Las declaraciones de los secretarios de Turismo, Rodolfo Elizondo; de Relaciones Exteriores, Patricia Espinosa, y de Energía, Gerardo Ruiz, abrieron innecesariamente tres frentes distintos en un debate que nada abona a la confianza que el gobierno calderonista ahora busca construir.
El responsable del sector turismo manifestó, el 16 de febrero, su preocupación por el “deterioro de la imagen de México en el exterior, por la insistencia de algunos medios de comunicación –dijo– de destacar todo lo que sucede en materia de crimen organizado”.
Resulta comprensible la preocupación de Elizondo, ante la difícil realidad que enfrenta ese sector a partir de la innegable caída del turismo extranjero al país producto de las señales de inestabilidad. Lo que parece un despropósito es que, quien fuera el encargado de la comunicación del gobierno federal durante el primer tramo del sexenio anterior, culpe a los medios de ser los responsables del acelerado deterioro de la imagen de México más allá de las fronteras.
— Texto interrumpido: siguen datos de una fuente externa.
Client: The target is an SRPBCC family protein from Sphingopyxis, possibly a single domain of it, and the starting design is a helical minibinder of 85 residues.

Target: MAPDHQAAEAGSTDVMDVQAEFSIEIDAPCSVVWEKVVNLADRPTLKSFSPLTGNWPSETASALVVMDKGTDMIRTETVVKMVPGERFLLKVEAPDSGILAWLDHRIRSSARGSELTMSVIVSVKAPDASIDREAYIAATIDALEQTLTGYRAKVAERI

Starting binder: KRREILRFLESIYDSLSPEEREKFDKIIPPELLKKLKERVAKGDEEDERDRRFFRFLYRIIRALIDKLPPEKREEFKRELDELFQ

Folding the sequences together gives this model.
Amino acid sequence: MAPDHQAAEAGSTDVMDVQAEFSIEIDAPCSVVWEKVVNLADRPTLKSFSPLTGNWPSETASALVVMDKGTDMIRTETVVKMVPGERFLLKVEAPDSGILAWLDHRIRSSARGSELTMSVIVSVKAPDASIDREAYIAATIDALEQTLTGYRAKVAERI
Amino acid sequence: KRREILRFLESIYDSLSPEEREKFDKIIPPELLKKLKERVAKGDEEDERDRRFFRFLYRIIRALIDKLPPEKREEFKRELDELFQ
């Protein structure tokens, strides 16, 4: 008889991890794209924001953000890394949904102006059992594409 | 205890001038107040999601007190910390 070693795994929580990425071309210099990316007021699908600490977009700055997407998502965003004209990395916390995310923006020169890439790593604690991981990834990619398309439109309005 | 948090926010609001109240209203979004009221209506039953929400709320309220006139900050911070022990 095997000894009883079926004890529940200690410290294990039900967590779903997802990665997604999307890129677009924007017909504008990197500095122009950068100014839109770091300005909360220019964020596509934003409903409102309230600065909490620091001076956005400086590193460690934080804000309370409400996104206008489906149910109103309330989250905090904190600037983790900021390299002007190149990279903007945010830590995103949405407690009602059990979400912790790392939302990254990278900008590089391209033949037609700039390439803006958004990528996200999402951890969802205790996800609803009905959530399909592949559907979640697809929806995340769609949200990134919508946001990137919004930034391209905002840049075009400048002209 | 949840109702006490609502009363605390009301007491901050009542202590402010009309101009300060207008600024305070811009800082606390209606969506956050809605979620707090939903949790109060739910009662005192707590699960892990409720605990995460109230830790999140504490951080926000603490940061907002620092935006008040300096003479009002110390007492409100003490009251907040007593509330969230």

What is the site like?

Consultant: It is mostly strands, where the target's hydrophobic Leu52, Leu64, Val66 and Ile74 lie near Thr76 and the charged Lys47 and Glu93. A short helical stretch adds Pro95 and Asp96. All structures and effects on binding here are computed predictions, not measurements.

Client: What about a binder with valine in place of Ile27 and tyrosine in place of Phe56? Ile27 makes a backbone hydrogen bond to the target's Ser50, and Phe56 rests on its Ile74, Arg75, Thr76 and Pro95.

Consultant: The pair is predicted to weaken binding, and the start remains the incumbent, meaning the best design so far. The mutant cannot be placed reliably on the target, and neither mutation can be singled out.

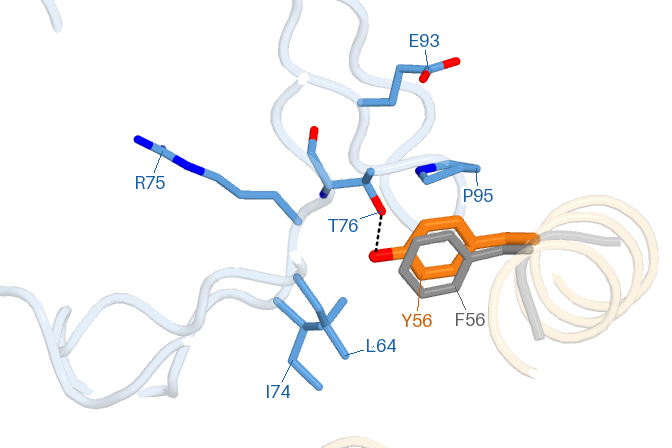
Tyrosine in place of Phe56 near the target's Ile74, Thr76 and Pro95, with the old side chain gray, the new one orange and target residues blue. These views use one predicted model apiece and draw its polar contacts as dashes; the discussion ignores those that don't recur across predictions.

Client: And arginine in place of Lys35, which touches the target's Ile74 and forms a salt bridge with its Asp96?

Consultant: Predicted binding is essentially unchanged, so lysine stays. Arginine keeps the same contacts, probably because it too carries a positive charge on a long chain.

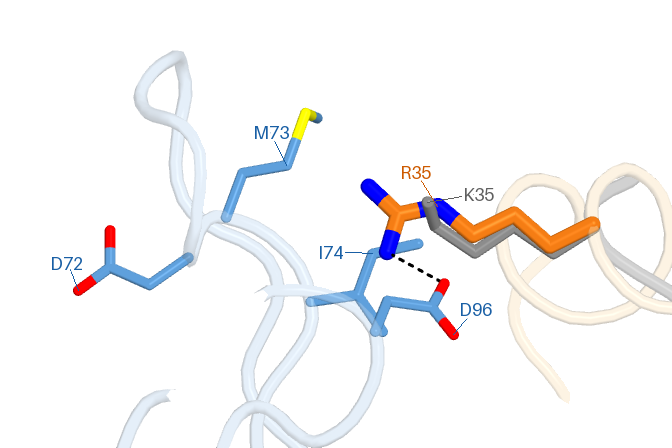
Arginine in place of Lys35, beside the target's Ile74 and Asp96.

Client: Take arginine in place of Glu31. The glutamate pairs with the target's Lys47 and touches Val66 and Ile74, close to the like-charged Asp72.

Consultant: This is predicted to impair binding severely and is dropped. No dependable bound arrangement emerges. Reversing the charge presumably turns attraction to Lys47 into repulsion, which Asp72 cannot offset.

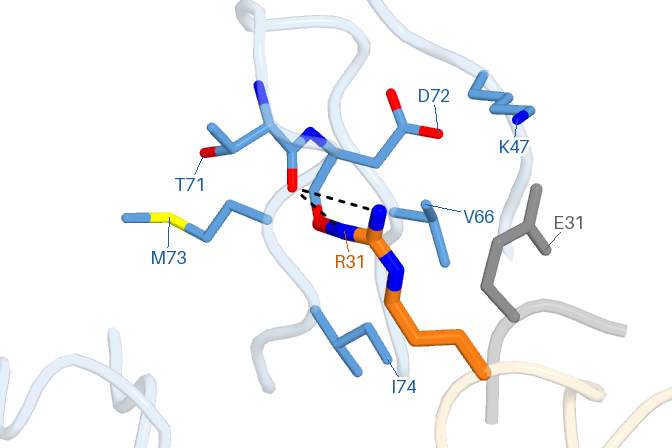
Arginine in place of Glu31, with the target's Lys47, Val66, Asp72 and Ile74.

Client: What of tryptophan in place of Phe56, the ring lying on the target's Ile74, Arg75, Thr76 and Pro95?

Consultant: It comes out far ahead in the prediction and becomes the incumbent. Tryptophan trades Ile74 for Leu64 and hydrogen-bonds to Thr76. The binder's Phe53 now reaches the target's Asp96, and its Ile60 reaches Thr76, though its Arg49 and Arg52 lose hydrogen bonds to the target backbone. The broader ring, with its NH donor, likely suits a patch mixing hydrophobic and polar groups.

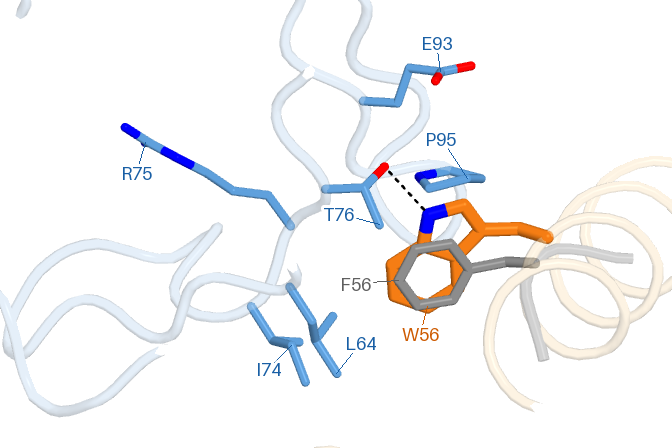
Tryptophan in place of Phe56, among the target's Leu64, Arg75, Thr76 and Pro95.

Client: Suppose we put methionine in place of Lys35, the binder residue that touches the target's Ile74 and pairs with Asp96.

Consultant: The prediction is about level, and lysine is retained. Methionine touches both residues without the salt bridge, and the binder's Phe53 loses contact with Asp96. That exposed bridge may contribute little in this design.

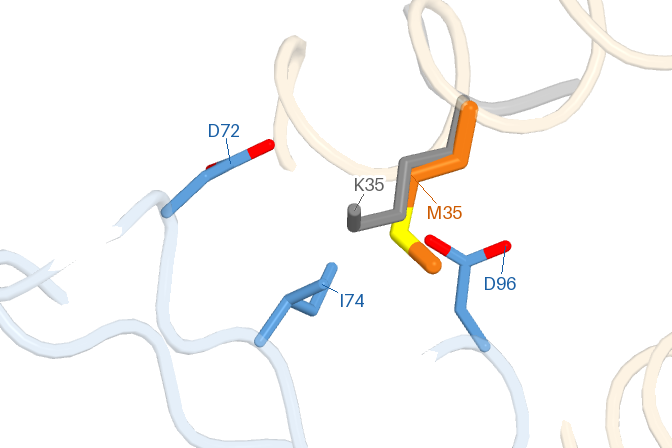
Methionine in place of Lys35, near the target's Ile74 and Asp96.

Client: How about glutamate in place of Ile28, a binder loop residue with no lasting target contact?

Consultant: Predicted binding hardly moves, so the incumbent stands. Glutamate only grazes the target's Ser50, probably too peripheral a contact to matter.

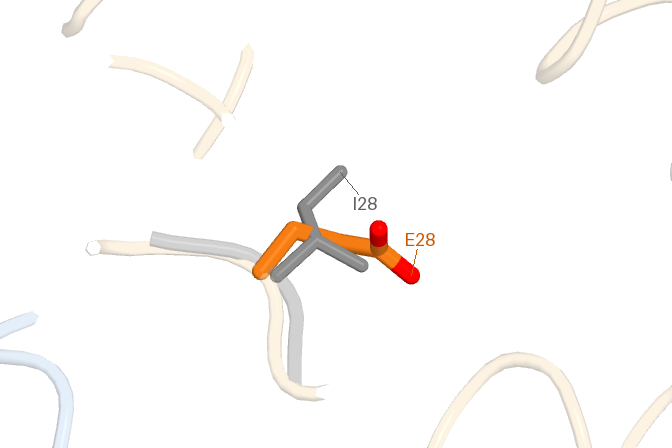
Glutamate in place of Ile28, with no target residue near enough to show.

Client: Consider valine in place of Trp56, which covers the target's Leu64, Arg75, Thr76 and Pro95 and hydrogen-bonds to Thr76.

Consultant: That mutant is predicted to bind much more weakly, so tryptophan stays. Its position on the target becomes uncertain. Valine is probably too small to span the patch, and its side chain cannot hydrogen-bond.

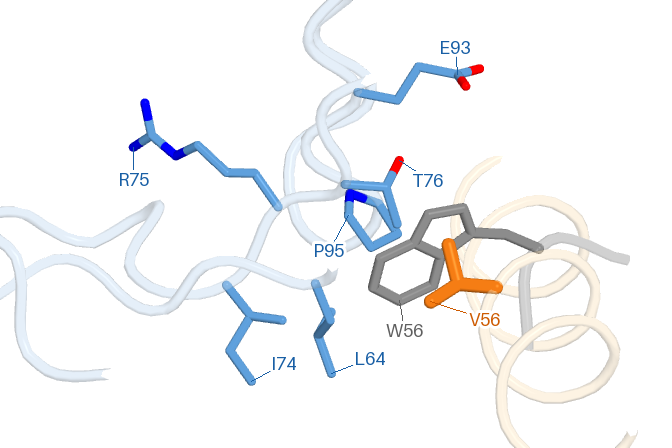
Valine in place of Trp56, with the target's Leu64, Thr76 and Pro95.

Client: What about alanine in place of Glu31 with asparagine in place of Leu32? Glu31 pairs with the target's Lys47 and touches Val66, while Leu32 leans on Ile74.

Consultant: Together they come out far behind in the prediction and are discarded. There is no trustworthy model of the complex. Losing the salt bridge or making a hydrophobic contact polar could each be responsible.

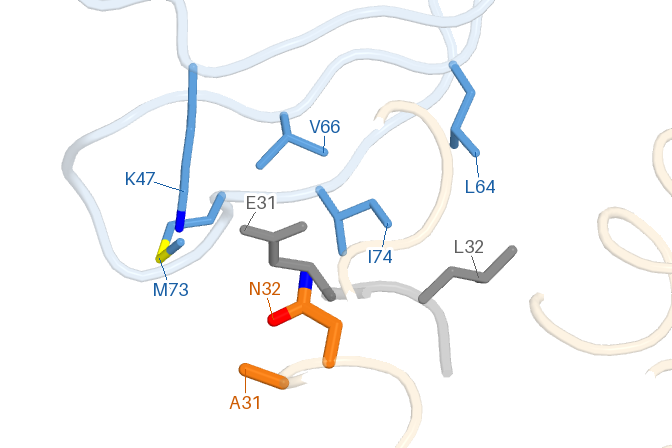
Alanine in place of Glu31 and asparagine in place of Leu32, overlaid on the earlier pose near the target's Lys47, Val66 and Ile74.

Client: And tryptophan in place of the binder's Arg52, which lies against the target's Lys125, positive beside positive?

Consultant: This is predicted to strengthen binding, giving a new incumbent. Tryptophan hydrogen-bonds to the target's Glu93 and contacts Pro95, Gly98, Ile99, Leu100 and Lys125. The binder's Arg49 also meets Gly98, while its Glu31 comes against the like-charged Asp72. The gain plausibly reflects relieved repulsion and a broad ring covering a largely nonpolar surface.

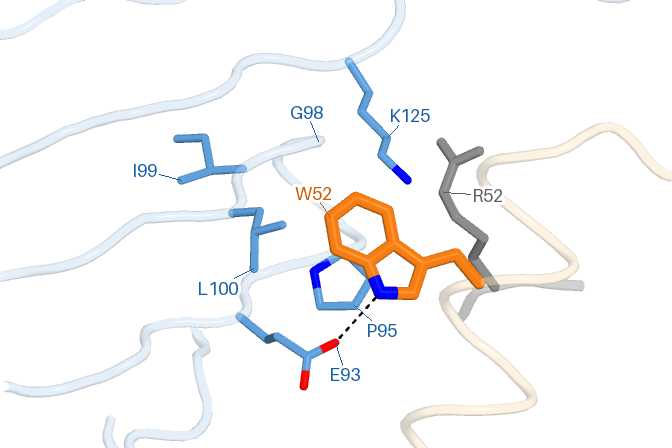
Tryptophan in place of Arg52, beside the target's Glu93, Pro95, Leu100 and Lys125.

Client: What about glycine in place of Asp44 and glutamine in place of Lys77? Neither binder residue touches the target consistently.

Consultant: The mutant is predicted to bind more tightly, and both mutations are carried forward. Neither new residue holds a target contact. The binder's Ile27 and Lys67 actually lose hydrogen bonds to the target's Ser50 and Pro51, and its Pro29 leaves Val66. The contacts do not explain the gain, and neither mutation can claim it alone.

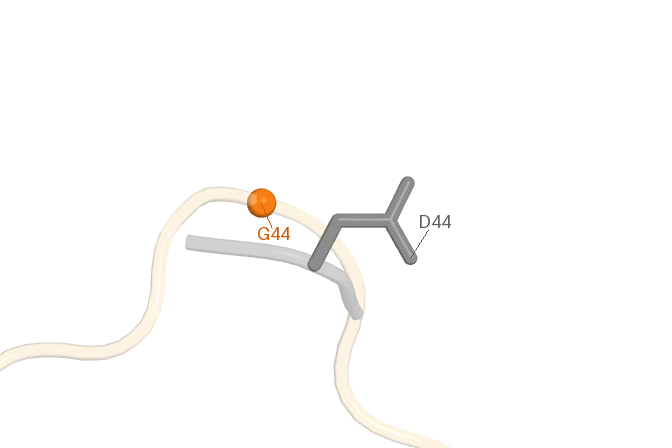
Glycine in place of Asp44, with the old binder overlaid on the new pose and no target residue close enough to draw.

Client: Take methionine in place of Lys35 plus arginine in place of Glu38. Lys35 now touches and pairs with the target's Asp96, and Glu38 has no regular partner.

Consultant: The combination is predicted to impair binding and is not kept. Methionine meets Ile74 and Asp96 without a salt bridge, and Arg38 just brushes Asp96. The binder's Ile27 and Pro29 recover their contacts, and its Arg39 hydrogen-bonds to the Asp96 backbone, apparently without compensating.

Al día siguiente, el 17, la canciller expresó ante su similar de Irlanda que la violencia generada por la lucha contra el crimen organizado de ninguna manera se da en varios sitios de la República, sino que ésta se circunscribe exclusivamente a tres entidades federativas. Mencionó Baja California, Chihuahua y Sinaloa.
El señalamiento de Espinosa causó revuelo e indignación entre legisladores, pero también en los tres estados sobre los que puso el dedo.
El gobernador de Chihuahua, José Reyes Baeza, reprochó a la canciller, a través de un desplegado publicado en medios impresos, la ligereza de sus aseveraciones; la acusó de querer minimizar un problema que se extiende a muchos otros estados, y le exigió una rectificación. Y es que apuntar de esa manera, en un tema tan sensible, pudiera fácilmente provocar brotes de mayor inestabilidad en esas entidades fronterizas.
En París, el 18 de febrero, el secretario de Energía soltó una declaración que, por lo aventurada, dejó perplejos a sus interlocutores y pronto se regó por todo nuestro país.
Palabras más, palabras menos, Gerardo Ruiz dijo que México tuvo que entrar a la lucha contra la delincuencia organizada porque, de no hacerlo, el próximo presidente de la República podría ser un narcotraficante.
Los yerros concatenados de los tres miembros del gabinete calderonista llegaron hasta el Congreso. En el Senado, institución encargada de sancionar la política exterior de México, quieren prohibir a los secretarios de Estado que opinen en materia de seguridad. El país queda peor parado, argumentan los legisladores.
Por delicado, el asunto del deterioro de la imagen en el exterior ya forma parte de la agenda de Felipe Calderón. Es preciso atenderlo con prontitud y eficacia, pues de lo contrario el daño que cause ésta, la otra crisis, será incuantificable.